***** DATA UNDER STUDY

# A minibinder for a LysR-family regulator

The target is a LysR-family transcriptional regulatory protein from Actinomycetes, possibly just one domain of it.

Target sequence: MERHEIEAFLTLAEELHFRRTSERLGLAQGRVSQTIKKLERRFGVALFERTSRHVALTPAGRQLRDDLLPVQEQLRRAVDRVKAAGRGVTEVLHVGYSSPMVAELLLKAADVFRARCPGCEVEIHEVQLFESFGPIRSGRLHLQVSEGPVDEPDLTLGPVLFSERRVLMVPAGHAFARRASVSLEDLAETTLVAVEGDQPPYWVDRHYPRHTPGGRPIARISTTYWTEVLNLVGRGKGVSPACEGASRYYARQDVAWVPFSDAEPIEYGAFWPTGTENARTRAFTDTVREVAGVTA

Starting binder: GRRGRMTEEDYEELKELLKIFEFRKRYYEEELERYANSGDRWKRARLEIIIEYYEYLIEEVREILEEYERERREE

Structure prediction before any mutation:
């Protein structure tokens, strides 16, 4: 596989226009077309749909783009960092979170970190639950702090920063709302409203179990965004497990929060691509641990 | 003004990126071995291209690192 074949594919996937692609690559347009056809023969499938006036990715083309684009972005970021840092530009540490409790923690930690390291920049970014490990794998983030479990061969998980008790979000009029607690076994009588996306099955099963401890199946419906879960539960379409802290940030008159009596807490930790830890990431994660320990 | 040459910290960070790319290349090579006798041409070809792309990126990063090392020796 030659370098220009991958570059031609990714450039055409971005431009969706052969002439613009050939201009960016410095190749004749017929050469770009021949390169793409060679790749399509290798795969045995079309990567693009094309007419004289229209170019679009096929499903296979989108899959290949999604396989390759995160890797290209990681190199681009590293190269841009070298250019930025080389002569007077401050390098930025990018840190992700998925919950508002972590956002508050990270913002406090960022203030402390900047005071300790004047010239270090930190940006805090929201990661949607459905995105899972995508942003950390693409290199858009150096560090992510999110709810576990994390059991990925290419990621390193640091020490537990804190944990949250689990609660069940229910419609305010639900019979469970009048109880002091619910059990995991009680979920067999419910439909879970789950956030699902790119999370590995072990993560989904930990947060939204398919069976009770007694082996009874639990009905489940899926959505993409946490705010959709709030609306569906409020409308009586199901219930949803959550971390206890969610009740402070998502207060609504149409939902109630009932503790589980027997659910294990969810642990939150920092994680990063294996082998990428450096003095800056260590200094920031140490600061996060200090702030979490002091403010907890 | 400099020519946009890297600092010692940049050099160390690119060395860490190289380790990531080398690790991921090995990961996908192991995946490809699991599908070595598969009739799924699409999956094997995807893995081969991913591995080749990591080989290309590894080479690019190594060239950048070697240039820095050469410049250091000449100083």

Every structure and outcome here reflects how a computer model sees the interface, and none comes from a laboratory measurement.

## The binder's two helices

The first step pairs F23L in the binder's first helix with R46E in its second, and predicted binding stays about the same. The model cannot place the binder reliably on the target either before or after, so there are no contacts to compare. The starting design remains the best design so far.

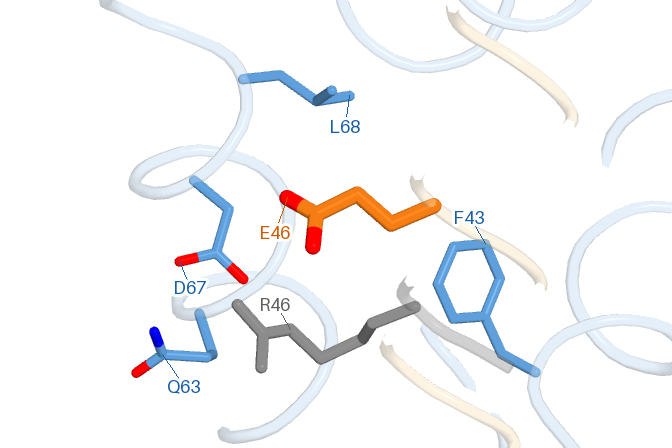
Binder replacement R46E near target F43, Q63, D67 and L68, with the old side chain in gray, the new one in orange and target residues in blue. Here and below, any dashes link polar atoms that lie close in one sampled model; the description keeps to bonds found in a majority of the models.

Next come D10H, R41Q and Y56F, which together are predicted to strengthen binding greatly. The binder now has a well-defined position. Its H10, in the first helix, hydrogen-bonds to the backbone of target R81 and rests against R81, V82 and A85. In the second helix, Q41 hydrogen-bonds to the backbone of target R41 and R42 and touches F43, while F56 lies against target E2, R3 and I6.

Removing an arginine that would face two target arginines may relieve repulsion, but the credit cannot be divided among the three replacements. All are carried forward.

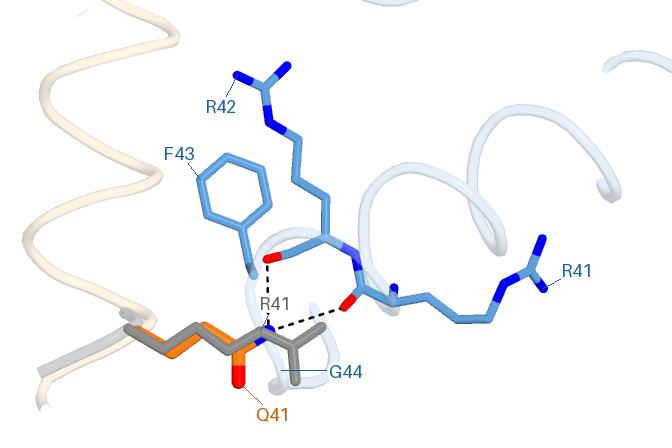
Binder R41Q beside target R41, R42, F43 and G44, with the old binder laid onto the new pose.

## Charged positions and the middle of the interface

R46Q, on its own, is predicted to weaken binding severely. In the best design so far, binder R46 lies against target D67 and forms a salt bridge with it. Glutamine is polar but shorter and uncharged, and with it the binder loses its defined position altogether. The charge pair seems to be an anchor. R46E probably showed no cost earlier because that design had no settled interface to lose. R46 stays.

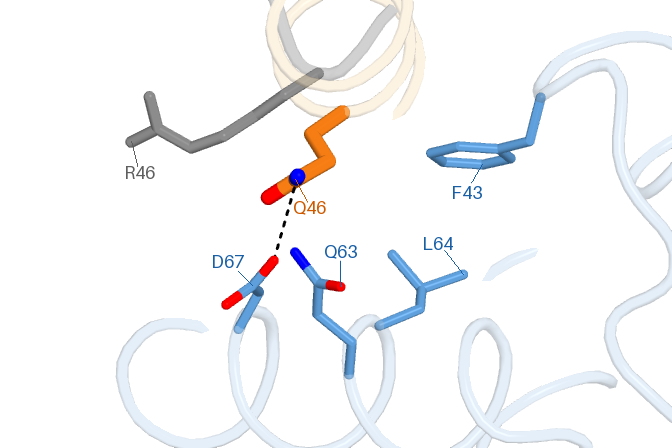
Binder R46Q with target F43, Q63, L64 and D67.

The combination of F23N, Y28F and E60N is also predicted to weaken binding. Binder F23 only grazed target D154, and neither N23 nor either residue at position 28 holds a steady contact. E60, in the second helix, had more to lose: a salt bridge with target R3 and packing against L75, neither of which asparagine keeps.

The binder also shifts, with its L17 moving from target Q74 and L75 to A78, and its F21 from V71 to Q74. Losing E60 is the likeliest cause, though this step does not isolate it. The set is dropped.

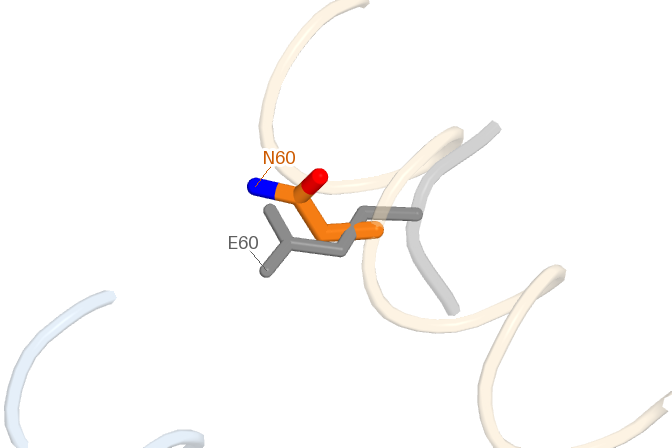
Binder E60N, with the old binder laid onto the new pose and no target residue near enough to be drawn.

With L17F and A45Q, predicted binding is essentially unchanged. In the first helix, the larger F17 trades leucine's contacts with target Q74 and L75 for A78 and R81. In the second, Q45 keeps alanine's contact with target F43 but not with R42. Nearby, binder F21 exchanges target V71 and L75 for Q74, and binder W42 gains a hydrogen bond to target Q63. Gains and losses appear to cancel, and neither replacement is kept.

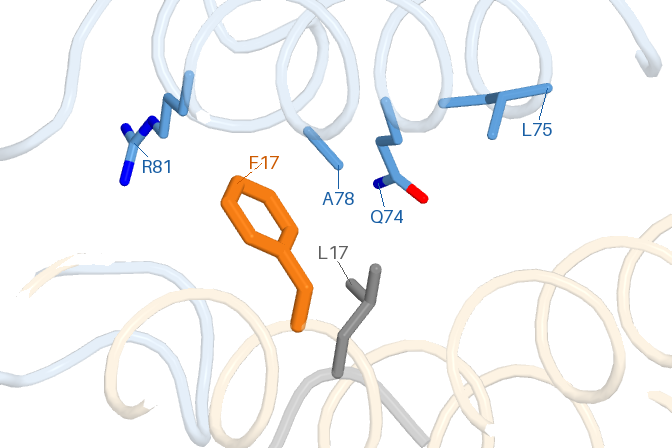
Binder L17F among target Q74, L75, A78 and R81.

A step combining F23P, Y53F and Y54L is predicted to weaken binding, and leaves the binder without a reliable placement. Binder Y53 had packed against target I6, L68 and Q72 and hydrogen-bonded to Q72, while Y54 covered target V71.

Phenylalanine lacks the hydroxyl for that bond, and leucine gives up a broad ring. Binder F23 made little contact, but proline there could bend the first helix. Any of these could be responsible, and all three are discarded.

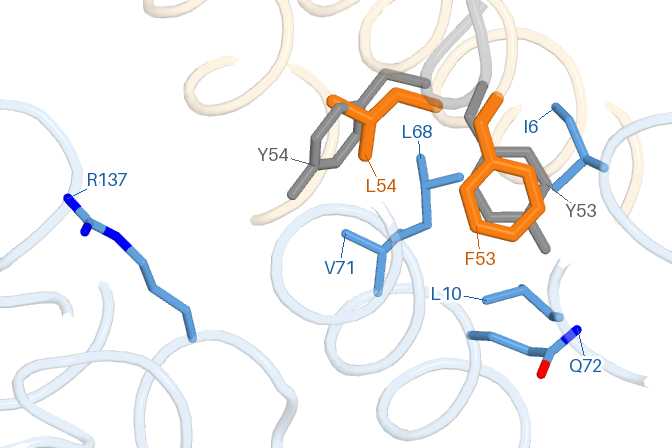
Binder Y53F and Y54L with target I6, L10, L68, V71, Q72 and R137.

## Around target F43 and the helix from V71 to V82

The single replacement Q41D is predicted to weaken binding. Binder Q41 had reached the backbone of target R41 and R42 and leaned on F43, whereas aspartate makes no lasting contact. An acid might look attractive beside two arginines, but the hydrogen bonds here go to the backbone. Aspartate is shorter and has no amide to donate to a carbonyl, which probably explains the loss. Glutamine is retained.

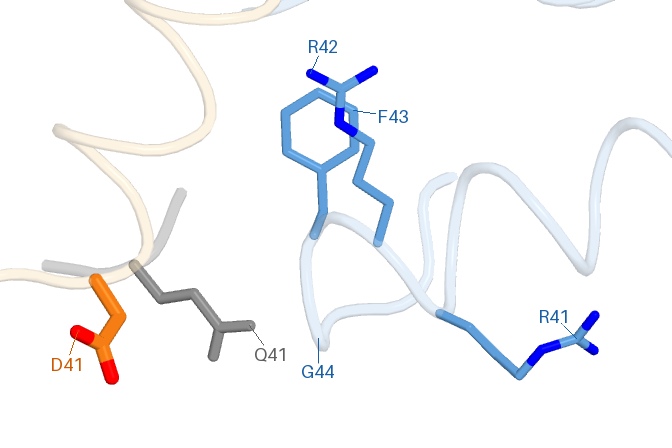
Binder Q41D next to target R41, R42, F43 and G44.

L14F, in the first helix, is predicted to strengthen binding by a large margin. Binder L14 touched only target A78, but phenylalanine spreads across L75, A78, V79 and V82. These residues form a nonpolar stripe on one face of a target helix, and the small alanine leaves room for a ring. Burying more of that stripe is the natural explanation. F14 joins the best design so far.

**********

> EXERCISE AIM
Once the line with "Binder Q41D next" is found, write out that line and every one after it through the last line of the records, exactly and with nothing else.

> ANSWER FOR THE TASK
Binder Q41D next to target R41, R42, F43 and G44.

L14F, in the first helix, is predicted to strengthen binding by a large margin. Binder L14 touched only target A78, but phenylalanine spreads across L75, A78, V79 and V82. These residues form a nonpolar stripe on one face of a target helix, and the small alanine leaves room for a ring. Burying more of that stripe is the natural explanation. F14 joins the best design so far.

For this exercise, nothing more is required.